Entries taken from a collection
-------------------------

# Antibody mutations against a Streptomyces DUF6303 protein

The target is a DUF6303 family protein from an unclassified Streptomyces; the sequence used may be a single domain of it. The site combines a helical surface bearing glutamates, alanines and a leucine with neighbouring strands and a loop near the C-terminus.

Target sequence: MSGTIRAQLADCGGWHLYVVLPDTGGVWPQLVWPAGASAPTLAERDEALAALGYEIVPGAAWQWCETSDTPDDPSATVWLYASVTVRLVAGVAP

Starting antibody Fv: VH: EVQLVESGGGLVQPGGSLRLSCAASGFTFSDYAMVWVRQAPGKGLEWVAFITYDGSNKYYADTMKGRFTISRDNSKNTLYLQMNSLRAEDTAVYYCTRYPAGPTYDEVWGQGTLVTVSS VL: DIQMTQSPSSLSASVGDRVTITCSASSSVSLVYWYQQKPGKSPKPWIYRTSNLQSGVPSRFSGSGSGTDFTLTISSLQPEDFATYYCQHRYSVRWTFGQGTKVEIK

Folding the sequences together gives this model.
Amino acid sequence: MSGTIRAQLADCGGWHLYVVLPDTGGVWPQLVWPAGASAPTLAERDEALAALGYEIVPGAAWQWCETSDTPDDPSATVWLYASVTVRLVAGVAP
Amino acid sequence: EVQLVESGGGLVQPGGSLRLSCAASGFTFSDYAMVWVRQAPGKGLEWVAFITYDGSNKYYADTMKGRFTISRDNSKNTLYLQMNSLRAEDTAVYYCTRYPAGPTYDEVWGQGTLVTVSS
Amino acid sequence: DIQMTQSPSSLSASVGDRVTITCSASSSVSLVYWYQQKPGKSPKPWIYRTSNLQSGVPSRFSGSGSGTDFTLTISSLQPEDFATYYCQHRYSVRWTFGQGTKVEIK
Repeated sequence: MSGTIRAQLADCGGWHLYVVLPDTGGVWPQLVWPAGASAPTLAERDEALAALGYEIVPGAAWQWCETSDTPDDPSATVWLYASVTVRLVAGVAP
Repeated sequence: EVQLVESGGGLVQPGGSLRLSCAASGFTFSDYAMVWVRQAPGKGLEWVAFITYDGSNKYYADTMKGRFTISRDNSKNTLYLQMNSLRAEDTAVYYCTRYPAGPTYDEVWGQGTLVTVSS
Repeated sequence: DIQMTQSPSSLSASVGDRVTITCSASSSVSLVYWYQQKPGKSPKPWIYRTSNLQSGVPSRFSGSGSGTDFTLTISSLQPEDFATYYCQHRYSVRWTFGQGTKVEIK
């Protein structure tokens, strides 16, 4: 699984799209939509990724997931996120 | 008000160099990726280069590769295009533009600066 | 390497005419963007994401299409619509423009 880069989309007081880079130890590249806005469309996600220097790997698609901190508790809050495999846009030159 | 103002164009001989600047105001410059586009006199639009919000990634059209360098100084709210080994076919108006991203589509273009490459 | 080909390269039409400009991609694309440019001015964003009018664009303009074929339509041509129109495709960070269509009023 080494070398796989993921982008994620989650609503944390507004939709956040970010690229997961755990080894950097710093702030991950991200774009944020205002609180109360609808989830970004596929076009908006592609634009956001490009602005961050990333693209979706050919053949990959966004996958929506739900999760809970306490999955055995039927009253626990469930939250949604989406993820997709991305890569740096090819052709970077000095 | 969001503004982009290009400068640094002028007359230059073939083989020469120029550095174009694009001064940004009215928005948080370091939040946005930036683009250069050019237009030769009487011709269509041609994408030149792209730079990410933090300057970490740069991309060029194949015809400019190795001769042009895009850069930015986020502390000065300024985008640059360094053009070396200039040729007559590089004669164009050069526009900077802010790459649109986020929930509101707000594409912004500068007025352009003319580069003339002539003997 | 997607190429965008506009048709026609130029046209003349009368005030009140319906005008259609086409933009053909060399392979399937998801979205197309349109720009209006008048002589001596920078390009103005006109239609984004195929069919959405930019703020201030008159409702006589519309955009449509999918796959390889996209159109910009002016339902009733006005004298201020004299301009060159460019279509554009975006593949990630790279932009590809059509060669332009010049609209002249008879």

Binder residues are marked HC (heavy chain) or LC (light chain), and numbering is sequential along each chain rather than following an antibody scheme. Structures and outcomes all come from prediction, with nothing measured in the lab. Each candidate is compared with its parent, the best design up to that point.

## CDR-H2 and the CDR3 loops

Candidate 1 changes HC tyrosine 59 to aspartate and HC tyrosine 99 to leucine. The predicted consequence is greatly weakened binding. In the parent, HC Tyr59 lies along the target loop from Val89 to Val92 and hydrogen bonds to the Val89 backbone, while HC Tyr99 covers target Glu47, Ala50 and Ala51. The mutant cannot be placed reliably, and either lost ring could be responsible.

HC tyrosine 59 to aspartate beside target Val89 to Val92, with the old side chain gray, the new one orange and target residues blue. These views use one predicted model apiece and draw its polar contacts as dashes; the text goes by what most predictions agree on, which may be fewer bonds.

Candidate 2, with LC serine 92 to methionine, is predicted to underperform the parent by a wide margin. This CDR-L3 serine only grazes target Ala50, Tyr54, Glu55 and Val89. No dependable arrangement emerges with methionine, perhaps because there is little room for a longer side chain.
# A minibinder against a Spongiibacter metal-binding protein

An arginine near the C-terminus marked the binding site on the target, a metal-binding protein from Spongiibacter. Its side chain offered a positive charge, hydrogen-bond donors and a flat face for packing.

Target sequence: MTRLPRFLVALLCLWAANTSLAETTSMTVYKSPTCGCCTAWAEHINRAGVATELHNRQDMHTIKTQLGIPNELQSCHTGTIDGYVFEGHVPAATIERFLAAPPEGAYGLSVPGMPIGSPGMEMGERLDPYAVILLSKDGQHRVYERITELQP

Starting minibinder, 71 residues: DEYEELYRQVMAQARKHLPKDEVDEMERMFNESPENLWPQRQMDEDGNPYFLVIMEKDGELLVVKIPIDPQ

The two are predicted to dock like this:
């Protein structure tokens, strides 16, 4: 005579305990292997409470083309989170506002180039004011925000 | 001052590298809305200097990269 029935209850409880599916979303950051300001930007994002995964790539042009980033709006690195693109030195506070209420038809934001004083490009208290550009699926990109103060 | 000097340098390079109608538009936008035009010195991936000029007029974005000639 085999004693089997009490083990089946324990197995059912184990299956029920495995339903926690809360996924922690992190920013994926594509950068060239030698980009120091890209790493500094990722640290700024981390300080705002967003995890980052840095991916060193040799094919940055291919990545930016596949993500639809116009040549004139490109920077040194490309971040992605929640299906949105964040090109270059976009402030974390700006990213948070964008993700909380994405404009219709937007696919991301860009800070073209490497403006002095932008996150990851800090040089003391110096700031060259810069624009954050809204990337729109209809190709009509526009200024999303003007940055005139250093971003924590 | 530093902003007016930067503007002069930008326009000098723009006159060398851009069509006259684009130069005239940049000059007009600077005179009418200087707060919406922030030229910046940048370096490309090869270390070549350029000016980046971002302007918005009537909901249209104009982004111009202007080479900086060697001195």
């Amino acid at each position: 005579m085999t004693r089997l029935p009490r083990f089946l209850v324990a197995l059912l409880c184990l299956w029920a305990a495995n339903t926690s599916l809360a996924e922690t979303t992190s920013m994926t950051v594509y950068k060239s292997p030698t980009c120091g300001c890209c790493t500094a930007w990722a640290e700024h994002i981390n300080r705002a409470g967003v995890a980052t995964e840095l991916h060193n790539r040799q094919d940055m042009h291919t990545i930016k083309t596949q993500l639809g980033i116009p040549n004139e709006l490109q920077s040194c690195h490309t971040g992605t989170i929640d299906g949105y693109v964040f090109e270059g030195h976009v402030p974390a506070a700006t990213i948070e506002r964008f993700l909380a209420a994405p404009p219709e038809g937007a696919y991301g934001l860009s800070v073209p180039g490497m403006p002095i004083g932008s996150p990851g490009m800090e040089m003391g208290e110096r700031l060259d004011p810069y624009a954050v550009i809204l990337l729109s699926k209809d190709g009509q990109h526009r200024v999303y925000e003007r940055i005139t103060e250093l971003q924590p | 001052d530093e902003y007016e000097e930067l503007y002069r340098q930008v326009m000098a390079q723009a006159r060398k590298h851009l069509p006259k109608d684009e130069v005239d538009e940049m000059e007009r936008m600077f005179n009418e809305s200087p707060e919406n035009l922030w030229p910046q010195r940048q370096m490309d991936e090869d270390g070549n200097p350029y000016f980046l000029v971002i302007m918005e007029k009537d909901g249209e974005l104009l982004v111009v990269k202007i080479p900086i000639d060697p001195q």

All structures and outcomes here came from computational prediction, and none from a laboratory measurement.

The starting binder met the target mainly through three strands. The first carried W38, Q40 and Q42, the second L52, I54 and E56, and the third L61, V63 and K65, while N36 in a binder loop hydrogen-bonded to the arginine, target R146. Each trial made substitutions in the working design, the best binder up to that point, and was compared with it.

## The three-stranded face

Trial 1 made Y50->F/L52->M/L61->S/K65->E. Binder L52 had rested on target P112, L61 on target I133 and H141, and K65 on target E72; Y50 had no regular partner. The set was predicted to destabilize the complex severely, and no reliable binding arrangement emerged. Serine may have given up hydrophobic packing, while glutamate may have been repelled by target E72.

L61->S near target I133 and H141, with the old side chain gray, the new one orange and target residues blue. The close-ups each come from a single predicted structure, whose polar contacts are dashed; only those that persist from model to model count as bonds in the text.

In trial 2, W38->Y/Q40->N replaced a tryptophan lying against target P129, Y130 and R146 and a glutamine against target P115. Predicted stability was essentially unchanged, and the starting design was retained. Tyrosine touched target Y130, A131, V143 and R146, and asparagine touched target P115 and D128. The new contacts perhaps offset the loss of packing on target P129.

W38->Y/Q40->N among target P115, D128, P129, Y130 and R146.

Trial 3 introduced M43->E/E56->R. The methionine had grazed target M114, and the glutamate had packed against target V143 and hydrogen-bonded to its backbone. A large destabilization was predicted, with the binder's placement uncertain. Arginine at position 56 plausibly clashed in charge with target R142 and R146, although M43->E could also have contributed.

-------------------------

Of all the entries above, output exactly the lines between the one holding "All structures and" and the one holding "## The three-stranded face", inclusive.

All structures and outcomes here came from computational prediction, and none from a laboratory measurement.

The starting binder met the target mainly through three strands. The first carried W38, Q40 and Q42, the second L52, I54 and E56, and the third L61, V63 and K65, while N36 in a binder loop hydrogen-bonded to the arginine, target R146. Each trial made substitutions in the working design, the best binder up to that point, and was compared with it.

## The three-stranded face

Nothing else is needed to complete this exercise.